O objectivo do Projecto Cérebro Humano é ser capaz de explorar a complexidade do cérebro e as suas doenças. Estão previstas duas abordagens para o efeito: Primeiro, um modelo digital do cérebro será reconstruído com base em dados neurocientíficos e genéticos. Por outro lado, grandes quantidades de dados de muitos aspectos de uma doença devem ser trazidos para um formato de dados uniforme. A visão deste projecto é combinar estas duas abordagens e encontrar novas abordagens explicativas, integrando características genéticas e neurofisiológicas das doenças psiquiátricas e os complexos fenótipos a elas associados. Em resumo, esta é uma abordagem que trata da recolha e análise de grandes quantidades de dados relacionados com o cérebro humano.
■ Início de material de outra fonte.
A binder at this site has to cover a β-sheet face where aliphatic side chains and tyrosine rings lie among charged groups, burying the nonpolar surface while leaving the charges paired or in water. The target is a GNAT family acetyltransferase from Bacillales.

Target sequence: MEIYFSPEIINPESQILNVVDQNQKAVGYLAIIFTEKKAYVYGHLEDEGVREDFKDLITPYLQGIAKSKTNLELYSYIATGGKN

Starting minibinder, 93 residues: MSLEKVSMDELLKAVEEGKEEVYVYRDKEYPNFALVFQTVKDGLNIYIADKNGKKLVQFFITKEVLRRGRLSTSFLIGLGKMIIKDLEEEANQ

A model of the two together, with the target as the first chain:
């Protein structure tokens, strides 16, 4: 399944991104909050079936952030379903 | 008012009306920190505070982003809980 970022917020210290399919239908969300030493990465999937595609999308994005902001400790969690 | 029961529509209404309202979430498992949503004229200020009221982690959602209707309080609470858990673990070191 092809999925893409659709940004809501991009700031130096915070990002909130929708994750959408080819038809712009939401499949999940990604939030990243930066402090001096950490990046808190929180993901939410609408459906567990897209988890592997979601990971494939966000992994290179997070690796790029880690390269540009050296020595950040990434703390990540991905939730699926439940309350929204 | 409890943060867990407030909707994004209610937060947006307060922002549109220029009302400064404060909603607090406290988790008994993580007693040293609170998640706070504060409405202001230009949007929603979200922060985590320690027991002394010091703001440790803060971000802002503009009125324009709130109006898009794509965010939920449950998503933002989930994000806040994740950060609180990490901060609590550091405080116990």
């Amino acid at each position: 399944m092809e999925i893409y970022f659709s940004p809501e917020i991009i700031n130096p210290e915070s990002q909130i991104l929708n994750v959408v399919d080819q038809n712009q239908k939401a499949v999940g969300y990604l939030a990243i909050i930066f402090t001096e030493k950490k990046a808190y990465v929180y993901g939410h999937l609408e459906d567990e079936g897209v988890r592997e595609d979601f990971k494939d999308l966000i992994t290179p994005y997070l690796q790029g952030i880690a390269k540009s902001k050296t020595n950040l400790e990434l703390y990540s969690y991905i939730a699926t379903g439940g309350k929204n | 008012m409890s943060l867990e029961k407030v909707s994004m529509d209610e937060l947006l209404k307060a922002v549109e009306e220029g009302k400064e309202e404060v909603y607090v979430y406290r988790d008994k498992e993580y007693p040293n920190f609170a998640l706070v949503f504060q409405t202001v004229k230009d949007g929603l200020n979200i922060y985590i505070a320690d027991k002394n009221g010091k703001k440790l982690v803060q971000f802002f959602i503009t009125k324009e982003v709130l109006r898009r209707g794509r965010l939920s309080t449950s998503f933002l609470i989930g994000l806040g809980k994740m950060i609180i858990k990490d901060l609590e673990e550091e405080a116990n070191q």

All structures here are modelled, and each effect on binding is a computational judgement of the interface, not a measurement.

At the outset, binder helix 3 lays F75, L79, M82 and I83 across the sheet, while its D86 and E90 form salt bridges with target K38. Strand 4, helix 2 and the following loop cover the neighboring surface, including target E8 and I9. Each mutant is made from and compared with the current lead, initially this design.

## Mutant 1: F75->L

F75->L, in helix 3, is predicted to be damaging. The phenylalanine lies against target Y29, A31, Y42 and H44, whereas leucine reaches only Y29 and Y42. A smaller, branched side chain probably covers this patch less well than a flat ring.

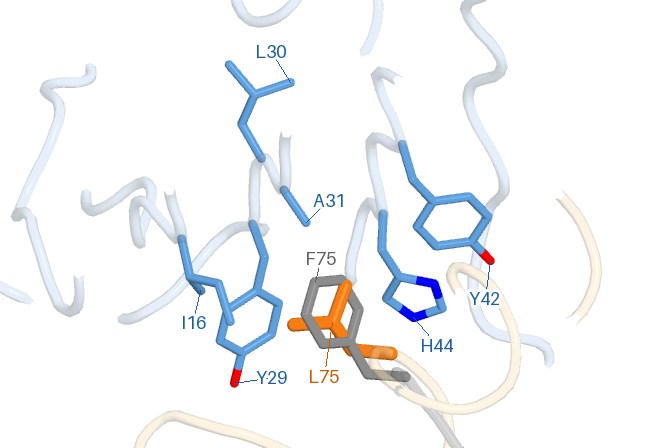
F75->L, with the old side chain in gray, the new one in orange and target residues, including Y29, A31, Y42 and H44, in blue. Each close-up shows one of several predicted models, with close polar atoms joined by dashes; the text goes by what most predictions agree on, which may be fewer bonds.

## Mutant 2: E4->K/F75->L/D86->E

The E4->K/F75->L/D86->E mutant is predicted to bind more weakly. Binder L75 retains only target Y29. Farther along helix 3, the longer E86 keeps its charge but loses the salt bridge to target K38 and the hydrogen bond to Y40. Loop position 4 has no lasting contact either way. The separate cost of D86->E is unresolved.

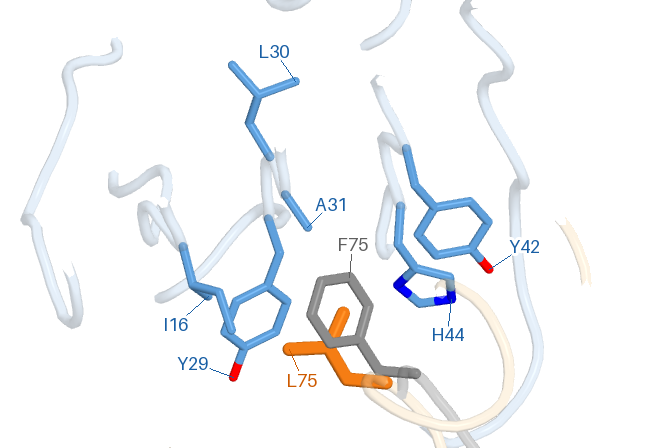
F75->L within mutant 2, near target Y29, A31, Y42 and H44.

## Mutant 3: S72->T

“Abordagem de baixo para cima e abordagem de cima para baixo
A abordagem ascendente centra-se no objectivo de reconstruir completamente o cérebro, ou seja, de o digitalizar. A nível metodológico, este é um projecto de integração de dados comparável ao desenvolvimento de um atlas digital baseado em diferentes fontes de dados de diferentes escalas. Com base nos dados do “Blue Brain Project” [1], está a ser concebido um modelo digital da estrutura e funcionamento do cérebro. Na abordagem de cima para baixo, são recolhidos dados relativos às diferentes características de uma doença (nível genético e molecular, nível comportamental, etc.). Estes dados são recolhidos em clínicas e universidades parceiras, permanecem nos computadores das respectivas instituições e são analisados por software especial. Os parâmetros destas análises são então armazenados numa plataforma central neuroinformática. A partir daí, estes dados são transmitidos para outras plataformas:
- Plataforma de simulação (=exame do cérebro saudável)
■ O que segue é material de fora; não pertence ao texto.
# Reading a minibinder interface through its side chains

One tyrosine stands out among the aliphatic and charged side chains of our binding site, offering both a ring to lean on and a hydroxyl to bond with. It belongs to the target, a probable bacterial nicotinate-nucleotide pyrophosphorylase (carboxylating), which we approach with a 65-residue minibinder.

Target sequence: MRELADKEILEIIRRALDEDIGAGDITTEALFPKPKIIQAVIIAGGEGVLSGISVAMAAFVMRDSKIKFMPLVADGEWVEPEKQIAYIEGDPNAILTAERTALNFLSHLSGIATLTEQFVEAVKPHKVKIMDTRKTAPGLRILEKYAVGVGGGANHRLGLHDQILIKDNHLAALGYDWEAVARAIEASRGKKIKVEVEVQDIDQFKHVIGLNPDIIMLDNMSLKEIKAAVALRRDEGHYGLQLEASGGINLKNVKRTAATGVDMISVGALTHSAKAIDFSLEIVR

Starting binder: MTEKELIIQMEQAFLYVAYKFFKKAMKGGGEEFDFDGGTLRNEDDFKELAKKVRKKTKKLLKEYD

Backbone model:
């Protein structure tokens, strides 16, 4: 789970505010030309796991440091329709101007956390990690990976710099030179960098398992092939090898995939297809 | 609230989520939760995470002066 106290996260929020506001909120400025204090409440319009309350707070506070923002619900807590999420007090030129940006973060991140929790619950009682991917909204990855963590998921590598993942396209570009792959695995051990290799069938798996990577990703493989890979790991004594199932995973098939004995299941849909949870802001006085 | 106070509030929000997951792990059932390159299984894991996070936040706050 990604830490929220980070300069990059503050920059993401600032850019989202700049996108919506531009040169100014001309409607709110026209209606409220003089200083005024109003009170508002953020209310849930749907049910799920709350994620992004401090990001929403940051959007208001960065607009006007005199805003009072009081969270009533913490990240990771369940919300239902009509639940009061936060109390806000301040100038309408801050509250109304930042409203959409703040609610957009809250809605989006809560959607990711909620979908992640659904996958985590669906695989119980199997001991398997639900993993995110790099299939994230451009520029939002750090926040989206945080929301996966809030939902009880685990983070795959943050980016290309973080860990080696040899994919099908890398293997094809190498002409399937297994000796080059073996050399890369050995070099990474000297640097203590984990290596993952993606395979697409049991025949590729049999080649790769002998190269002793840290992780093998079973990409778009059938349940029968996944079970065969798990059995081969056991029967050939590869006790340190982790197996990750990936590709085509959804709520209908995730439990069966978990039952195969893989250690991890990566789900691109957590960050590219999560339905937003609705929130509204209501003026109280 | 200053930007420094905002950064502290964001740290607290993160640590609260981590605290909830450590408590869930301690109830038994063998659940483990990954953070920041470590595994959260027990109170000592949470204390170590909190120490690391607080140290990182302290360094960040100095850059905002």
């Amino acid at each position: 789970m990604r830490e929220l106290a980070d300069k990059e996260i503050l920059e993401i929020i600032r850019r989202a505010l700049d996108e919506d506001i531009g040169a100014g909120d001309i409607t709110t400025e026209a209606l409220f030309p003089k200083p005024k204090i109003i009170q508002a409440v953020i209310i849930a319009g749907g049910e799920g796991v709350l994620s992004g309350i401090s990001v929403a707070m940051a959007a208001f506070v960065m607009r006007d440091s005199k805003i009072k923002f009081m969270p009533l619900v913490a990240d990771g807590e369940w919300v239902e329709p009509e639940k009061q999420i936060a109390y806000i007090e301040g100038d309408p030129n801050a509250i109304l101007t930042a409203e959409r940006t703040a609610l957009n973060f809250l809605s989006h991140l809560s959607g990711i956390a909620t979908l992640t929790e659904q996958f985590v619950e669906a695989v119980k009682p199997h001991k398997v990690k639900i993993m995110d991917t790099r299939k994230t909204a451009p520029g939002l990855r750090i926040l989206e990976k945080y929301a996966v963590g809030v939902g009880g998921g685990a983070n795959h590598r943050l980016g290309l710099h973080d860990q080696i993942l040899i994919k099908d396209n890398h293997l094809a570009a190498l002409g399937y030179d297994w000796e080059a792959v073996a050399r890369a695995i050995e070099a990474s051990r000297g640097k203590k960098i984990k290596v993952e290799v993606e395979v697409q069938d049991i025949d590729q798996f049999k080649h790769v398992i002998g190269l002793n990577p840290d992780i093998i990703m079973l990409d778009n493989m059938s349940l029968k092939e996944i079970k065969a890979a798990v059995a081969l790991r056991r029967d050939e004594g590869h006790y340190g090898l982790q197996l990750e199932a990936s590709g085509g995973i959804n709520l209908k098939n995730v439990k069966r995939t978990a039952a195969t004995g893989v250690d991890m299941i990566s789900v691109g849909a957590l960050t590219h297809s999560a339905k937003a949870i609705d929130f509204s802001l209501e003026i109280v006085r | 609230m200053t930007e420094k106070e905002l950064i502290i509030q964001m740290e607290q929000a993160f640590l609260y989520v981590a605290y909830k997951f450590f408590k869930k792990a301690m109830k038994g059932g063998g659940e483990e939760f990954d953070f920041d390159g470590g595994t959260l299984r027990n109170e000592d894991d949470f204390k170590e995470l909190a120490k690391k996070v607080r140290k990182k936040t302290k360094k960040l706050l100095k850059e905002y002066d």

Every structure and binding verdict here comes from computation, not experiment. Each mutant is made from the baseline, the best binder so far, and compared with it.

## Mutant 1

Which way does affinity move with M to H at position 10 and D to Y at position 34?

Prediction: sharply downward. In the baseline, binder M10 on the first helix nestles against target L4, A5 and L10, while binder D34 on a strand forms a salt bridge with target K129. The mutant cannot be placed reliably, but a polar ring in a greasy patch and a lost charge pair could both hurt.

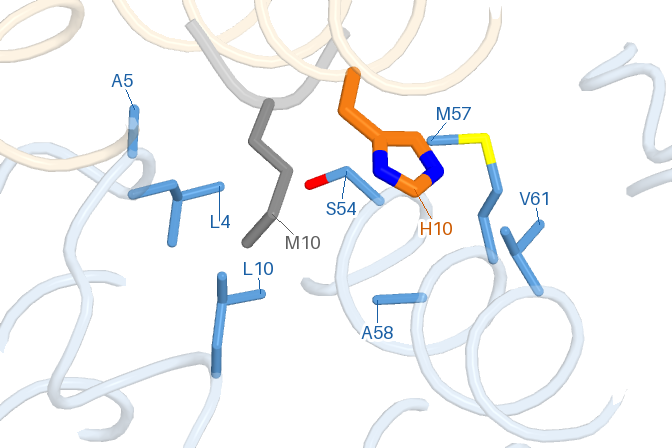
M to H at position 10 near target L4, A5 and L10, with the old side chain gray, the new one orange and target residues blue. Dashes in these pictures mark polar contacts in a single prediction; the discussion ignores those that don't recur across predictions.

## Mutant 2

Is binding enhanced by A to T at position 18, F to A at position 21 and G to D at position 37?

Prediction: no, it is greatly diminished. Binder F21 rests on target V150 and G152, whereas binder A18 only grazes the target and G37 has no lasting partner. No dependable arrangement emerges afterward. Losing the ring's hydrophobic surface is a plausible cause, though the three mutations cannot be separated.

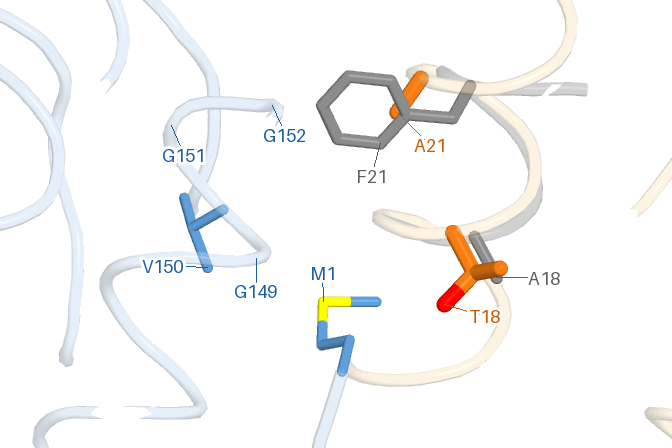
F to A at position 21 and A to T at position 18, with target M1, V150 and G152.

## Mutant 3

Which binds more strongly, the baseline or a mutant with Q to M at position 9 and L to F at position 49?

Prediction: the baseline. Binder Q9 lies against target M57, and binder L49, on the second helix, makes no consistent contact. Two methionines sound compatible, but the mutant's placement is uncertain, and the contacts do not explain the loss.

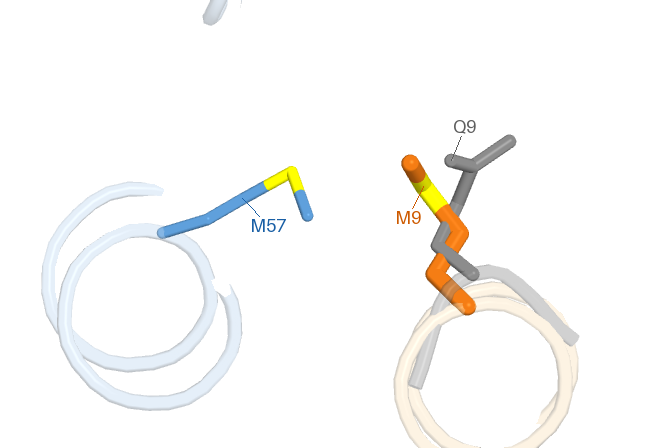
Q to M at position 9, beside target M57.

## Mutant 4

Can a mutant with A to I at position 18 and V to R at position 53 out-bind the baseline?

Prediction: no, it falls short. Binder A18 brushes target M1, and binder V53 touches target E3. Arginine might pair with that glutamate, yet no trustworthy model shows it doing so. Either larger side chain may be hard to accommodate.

- Plataforma que lida com as doenças
Existem doze subprojectos no âmbito do Projecto Cérebro Humano. No âmbito do subprojecto 10 (“Neurorobótica”), por exemplo, um novo ambiente baseado na web (“Plataforma Neurobiótica”) (Fig. 1) está disponível para cientistas e outros profissionais, o que oferece a possibilidade de ligar modelos cerebrais com simulações detalhadas de robôs e dos seus ambientes e utilizar os sistemas neurorobóticos resultantes para experiências em silico [2].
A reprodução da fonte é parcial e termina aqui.